如果一个人的表演,也可以按照德国人的习惯,用数字来表现。那么,迭婷在电梯间的表演,绝对可以给100分。这是德国人给出的分数,因为第二天GENC代表们的态度突然180度大拐弯,当然,林梓轩也慷慨地让了步,于是,那份林总裁期待已久的协议终于像太阳一样,在乌云后面探出头,露出笑脸。不过,现在是一天之前的晚上,燕子翩带着母亲去了医院的那天晚上,迭婷借口扭到脚要王皓禹请她吃饭的那个晚上。燕子翩的母亲已经在自己的房里昏昏睡去,在长年的病痛折磨下,睡眠是她唯一感觉不到疼痛的时候。燕子翩坐在自己那张简陋的小床上,看着窗外的月光,彻夜难眠。
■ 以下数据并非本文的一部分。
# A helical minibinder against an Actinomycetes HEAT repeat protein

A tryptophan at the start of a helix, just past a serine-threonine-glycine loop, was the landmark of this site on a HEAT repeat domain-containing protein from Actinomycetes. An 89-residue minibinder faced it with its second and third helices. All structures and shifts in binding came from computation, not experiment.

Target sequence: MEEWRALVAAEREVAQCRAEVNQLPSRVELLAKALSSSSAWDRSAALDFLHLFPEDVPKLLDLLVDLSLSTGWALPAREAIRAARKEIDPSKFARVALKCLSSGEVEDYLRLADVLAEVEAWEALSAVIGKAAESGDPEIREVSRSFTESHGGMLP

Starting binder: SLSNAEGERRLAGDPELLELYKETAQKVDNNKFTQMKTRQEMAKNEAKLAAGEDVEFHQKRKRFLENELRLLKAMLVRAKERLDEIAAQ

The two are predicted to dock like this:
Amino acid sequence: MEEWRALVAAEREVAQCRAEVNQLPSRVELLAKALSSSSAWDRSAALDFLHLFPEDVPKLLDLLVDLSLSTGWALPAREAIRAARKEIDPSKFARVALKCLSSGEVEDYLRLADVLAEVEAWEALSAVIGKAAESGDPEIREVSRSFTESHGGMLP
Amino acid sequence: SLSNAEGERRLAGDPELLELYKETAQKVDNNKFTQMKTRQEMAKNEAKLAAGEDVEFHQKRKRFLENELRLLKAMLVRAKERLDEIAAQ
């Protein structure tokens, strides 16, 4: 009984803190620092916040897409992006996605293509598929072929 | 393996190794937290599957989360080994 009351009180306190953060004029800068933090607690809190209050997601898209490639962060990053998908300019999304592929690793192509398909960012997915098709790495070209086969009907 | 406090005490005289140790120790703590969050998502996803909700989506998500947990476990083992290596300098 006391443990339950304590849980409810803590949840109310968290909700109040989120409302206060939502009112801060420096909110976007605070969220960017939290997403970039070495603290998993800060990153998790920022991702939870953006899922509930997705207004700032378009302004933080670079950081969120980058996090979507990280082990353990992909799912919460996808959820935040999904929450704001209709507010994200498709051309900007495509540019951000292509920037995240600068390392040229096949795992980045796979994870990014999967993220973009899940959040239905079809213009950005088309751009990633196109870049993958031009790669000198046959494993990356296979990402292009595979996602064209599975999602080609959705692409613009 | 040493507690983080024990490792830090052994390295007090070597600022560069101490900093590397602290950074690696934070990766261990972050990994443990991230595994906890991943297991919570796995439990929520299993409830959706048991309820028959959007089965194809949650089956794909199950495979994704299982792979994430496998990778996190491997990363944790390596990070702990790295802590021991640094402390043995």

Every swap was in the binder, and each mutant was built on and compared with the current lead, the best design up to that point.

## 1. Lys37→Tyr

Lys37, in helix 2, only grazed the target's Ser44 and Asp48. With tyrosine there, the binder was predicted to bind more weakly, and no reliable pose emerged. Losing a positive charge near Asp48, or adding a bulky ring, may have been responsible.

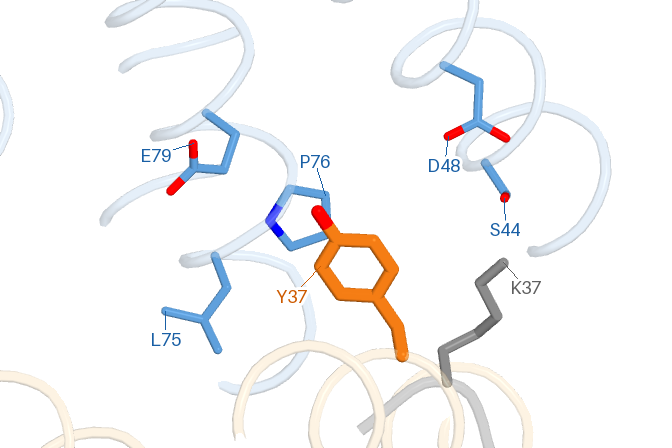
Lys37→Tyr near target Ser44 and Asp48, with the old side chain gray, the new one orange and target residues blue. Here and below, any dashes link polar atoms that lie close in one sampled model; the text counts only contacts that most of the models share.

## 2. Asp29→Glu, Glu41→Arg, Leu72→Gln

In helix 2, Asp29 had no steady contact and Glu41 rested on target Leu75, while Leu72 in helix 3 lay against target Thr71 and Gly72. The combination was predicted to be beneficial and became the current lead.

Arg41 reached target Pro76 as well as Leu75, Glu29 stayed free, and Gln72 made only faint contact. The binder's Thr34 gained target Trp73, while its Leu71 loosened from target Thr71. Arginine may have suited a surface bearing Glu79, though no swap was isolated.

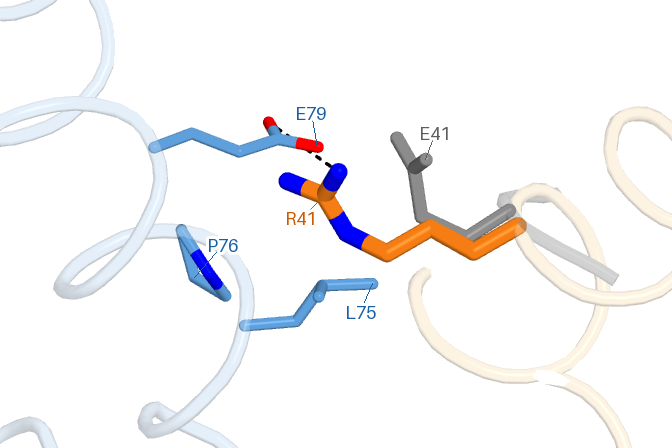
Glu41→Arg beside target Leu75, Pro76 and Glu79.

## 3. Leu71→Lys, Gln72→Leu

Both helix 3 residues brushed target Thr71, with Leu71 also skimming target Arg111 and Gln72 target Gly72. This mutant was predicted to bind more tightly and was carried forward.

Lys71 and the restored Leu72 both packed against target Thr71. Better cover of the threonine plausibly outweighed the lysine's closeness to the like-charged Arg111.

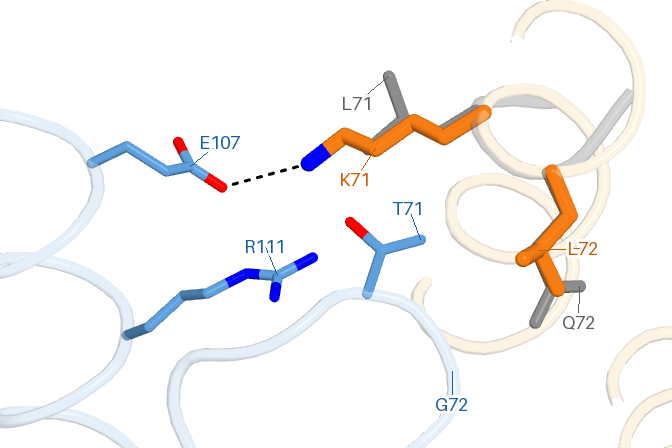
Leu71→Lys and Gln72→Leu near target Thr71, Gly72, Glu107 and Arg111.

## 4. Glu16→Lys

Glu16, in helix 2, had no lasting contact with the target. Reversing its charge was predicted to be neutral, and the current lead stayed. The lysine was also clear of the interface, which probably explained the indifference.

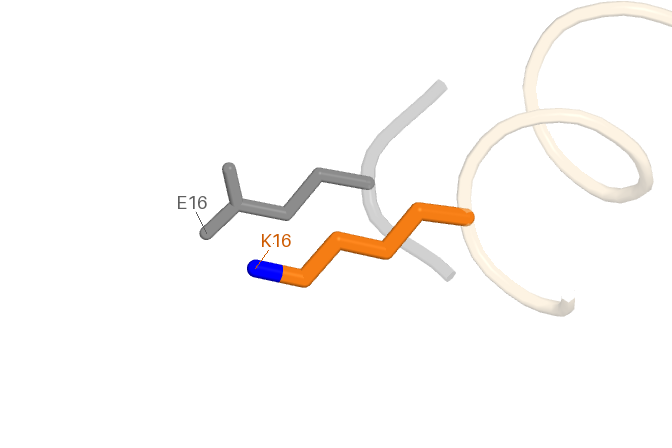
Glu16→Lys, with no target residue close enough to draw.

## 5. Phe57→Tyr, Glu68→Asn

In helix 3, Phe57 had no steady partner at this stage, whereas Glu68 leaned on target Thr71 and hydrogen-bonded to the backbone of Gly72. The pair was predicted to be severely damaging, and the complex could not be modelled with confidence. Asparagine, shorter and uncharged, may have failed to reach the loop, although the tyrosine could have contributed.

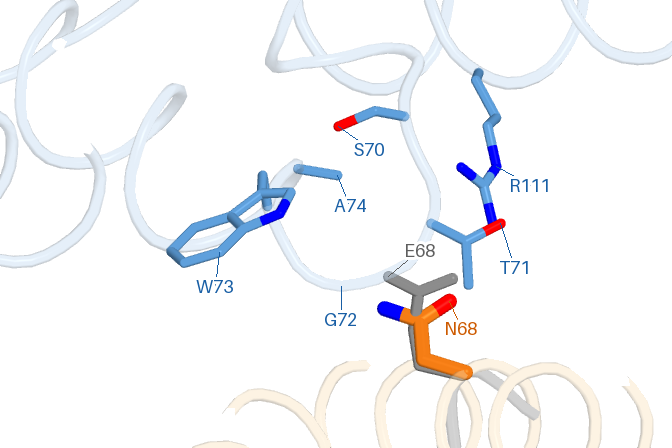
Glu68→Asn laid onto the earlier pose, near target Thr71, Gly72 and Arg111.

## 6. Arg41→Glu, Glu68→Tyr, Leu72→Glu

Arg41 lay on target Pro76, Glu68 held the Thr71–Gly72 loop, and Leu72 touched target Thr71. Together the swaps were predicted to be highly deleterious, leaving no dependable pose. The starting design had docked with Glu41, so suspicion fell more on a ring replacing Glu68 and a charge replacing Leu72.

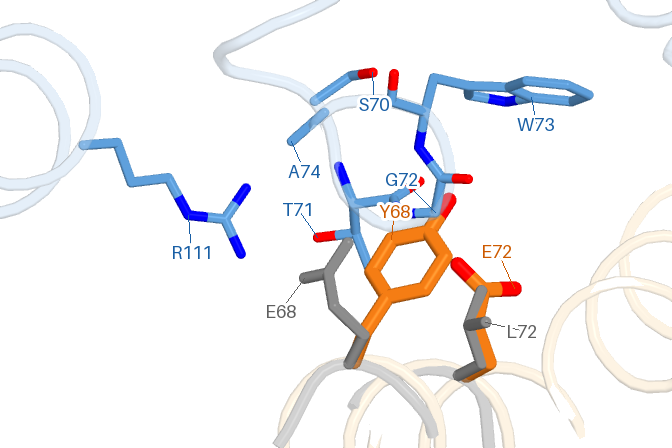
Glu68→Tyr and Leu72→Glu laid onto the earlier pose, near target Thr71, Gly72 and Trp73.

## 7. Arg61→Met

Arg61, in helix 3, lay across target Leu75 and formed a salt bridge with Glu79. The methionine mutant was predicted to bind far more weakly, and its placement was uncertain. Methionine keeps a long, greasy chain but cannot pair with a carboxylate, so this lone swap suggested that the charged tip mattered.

长久以来,燕子翩一直在期待着今天,终于,在等了这么久之后,自己的母亲终于等到了有合适的器官捐赠者出现,然而,母亲的主治医生——张医师的话依然回荡在耳边。那位捐赠者,至多只有两个月的寿命,自己要尽快在两个月内凑足全部手术费用,否则,这个机会只能让给别人,病弱的母亲还要继续希望渺茫的等待,而她孱弱的身体,是否还能支撑那么久……燕子翩不敢往下想。
现实总是那么残酷,所以燕子翩更喜欢沉浸于甜美的幻想世界。如果,可以把这房子卖掉的话……燕子翩眼前一亮,依稀看到一丝曙光,于是,她悄悄走进妈妈的房间。皎洁的月光洒满房间,她轻轻坐在地上,把头靠近母亲的枕头,“妈,如果卖了房子的话……”
母亲的声音似乎是在梦中呢喃:“这房子是一座灯塔,总有一天,会指引你爸爸那艘搁浅的小船!”这房子,是母亲满怀思绪,是离别更是思念,是苦等的泪水琏琏,也是母亲坚守的最后防线。燕子翩轻轻走出母亲的房间,泪流满面。
第二天。
欢乐的气氛弥漫了整个26层,包括林梓轩的总裁办公室。草案已经签定,剩下的就是细节的磋商。于是,梦游在26层的面色苍白的燕子翩,显得那么格格不入。她走进王皓禹的办公室。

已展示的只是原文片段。